Schweine hatten ihn bereits in seinen, gemeinsam mit Max Horkheimer verfassten, philosophischen Fragmenten mit dem Titel Dialektik der Aufklärung (1947) beschäftigt. Hier kommt die Rede nämlich auf Homers Erzählung von den Irrfahrten des Odysseus und seiner Begegnung mit der Zauberin Kirke. Nach der Bewältigung gefahrvoller Zwischenstopps bei Lotusesser:innen und dem einäugigen Riesen Polyphem sind Odysseus und seine Gefährten schließlich auf der Insel der Kirke gelandet. Hier erliegt Odysseus’ Truppe Kirkes Reizen, kostet von dargereichtem Speis und Trank – und verwandelt sich prompt in Schweine.
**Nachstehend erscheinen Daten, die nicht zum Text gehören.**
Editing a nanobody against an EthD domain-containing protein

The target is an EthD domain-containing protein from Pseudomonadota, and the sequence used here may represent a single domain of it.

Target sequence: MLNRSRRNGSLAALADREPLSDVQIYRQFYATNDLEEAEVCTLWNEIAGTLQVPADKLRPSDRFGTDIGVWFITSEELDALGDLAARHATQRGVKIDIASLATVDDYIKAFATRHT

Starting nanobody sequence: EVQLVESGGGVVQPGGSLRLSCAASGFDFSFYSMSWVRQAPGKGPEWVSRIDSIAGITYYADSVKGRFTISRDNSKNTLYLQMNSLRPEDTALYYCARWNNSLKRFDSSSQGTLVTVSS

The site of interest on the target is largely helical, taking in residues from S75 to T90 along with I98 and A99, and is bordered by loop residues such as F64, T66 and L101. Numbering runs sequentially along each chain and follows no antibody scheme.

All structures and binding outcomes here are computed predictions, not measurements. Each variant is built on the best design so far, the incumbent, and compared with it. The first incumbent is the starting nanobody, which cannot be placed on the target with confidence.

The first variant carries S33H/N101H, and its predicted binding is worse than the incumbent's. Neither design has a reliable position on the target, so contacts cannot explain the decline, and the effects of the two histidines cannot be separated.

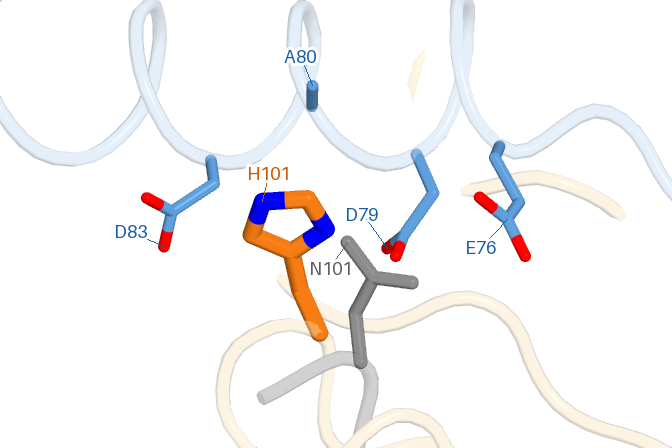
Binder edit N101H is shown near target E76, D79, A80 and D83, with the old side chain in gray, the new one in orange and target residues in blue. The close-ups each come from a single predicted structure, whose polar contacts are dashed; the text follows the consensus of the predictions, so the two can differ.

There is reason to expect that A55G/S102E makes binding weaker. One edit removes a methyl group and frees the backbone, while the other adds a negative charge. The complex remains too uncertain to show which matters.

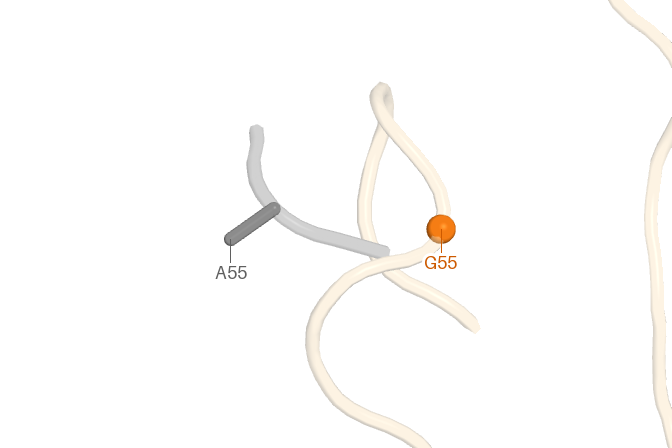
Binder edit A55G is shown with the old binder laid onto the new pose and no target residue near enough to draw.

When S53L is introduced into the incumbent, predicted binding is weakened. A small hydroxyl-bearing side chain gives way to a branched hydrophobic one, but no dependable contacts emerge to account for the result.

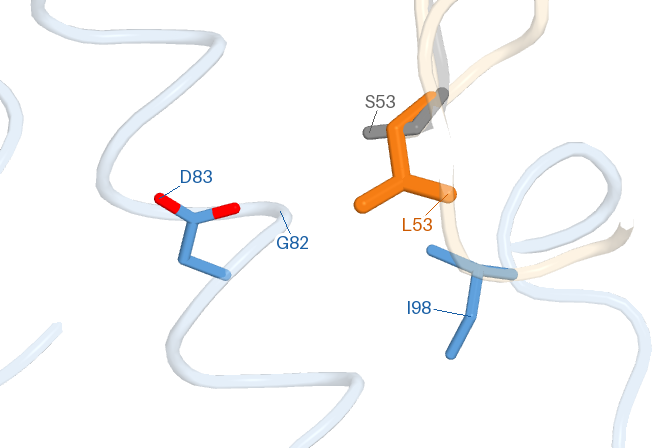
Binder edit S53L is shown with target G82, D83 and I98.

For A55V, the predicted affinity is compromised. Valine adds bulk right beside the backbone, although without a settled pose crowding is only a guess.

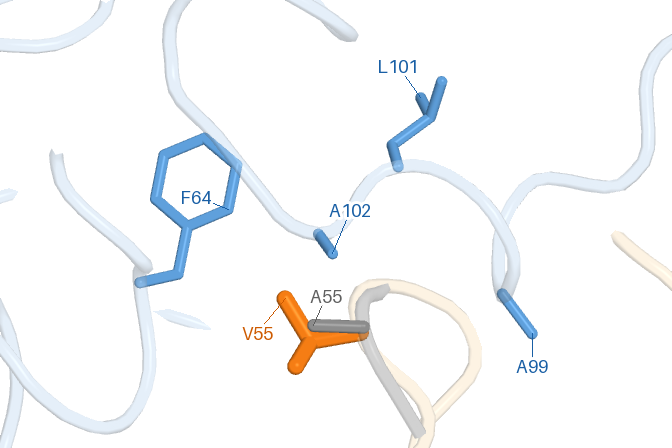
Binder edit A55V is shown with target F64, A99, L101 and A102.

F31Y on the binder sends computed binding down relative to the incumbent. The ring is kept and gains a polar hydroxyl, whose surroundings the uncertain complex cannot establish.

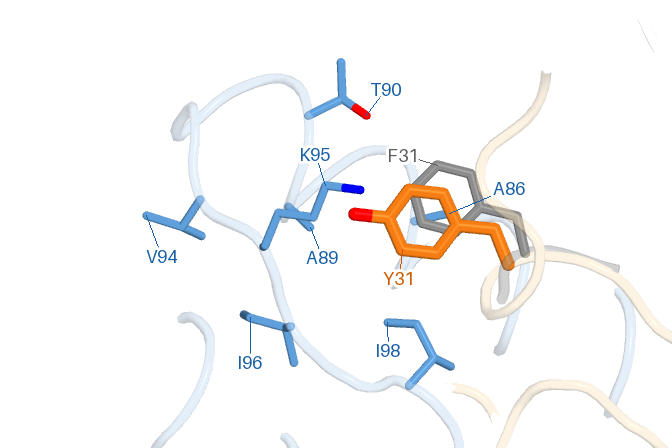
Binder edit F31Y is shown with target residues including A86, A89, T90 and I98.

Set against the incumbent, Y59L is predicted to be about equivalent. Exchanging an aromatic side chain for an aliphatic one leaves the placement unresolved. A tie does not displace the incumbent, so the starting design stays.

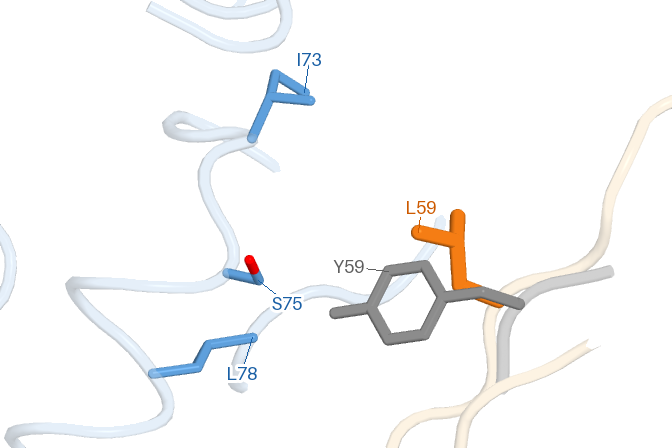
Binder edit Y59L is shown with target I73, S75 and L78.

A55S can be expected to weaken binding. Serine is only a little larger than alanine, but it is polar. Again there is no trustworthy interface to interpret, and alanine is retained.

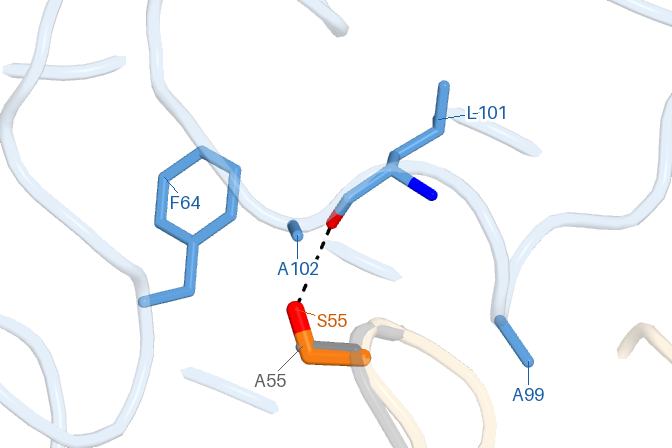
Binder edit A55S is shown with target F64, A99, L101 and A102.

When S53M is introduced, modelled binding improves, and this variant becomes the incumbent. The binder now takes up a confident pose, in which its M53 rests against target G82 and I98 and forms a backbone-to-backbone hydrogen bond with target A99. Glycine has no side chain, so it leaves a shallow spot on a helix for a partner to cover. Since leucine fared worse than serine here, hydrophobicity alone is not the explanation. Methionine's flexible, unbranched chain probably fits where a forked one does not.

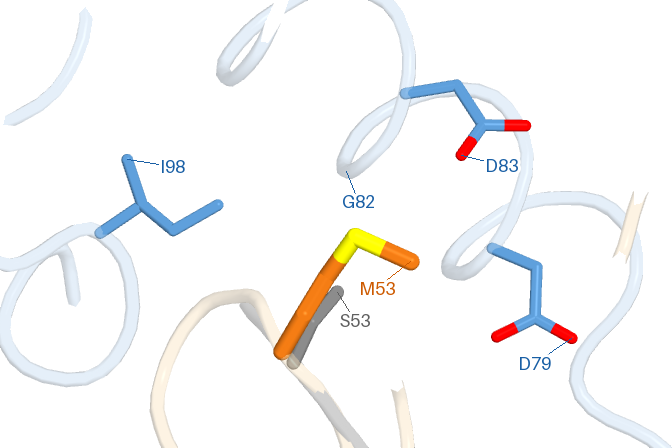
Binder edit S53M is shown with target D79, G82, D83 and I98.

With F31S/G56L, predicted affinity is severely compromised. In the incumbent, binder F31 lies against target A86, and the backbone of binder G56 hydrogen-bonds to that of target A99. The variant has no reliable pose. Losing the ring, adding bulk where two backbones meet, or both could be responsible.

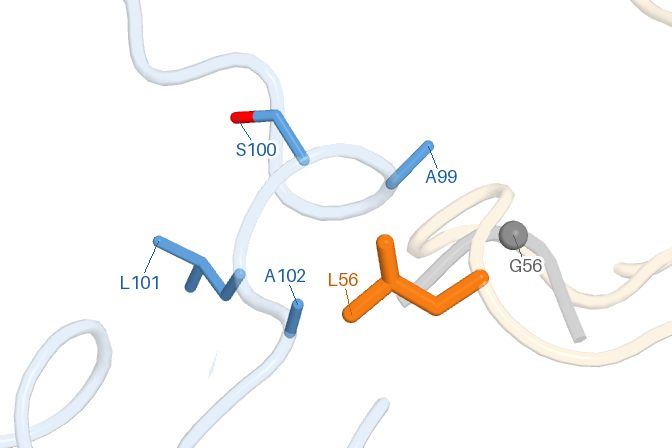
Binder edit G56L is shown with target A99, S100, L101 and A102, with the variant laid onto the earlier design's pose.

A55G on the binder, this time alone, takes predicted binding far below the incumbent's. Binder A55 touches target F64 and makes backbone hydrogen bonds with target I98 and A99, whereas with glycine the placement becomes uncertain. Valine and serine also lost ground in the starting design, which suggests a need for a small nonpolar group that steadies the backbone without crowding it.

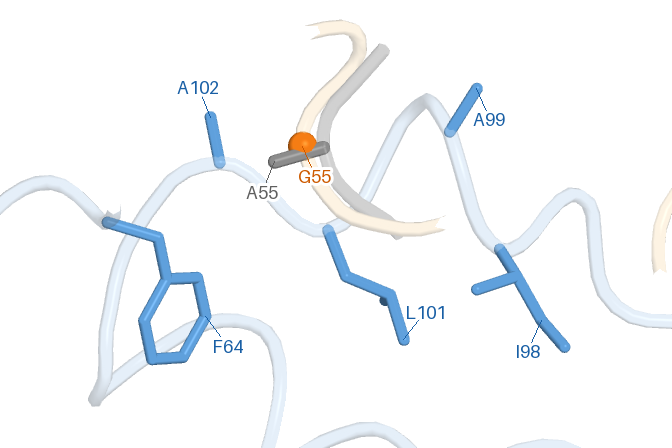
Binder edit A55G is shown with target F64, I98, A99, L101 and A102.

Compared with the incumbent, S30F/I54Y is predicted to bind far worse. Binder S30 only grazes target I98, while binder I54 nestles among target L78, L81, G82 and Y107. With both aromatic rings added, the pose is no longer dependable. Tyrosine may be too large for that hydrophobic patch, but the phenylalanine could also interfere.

Zum Schwein zu werden heißt in der Lektüre der kritischen Theoretiker zunächst, sich gänzlich einem als animalisch verstandenen Begehren zu ergeben. Die Gefahr bestehe nicht im Verlust des Lebens, wie bei anderen Abenteuern, sondern im Verlust der Autonomie. Kein Schwein zu werden bedürfe hingegen eines listigen Verstands.

Über ausreichend Verschlagenheit verfügt in der Homerschen Geschichte nur der willensstarke Odysseus, dem es gelingt, Kirke die Rückverwandlung seiner Getreuen abzupressen. Diese sind danach sogar allesamt schöner und anmutiger anzusehen als zuvor, aber von Dankbarkeit ist bei ihnen keine Spur erkennbar. Im Gegenteil, sie sind voller Wehmut und Klage über den Verlust des Glücks, ein Schwein zu sein. Vielleicht war es diese Stelle bei Homer, die den Philosophen der Nützlichkeit, John Stuart Mill, 1863 zu seinen berühmten Worten gereizt hatte, dass es besser ist, ein unzufriedener Mensch zu sein als ein zufriedenes Schwein; besser ein unzufriedener Sokrates als ein zufriedener Narr.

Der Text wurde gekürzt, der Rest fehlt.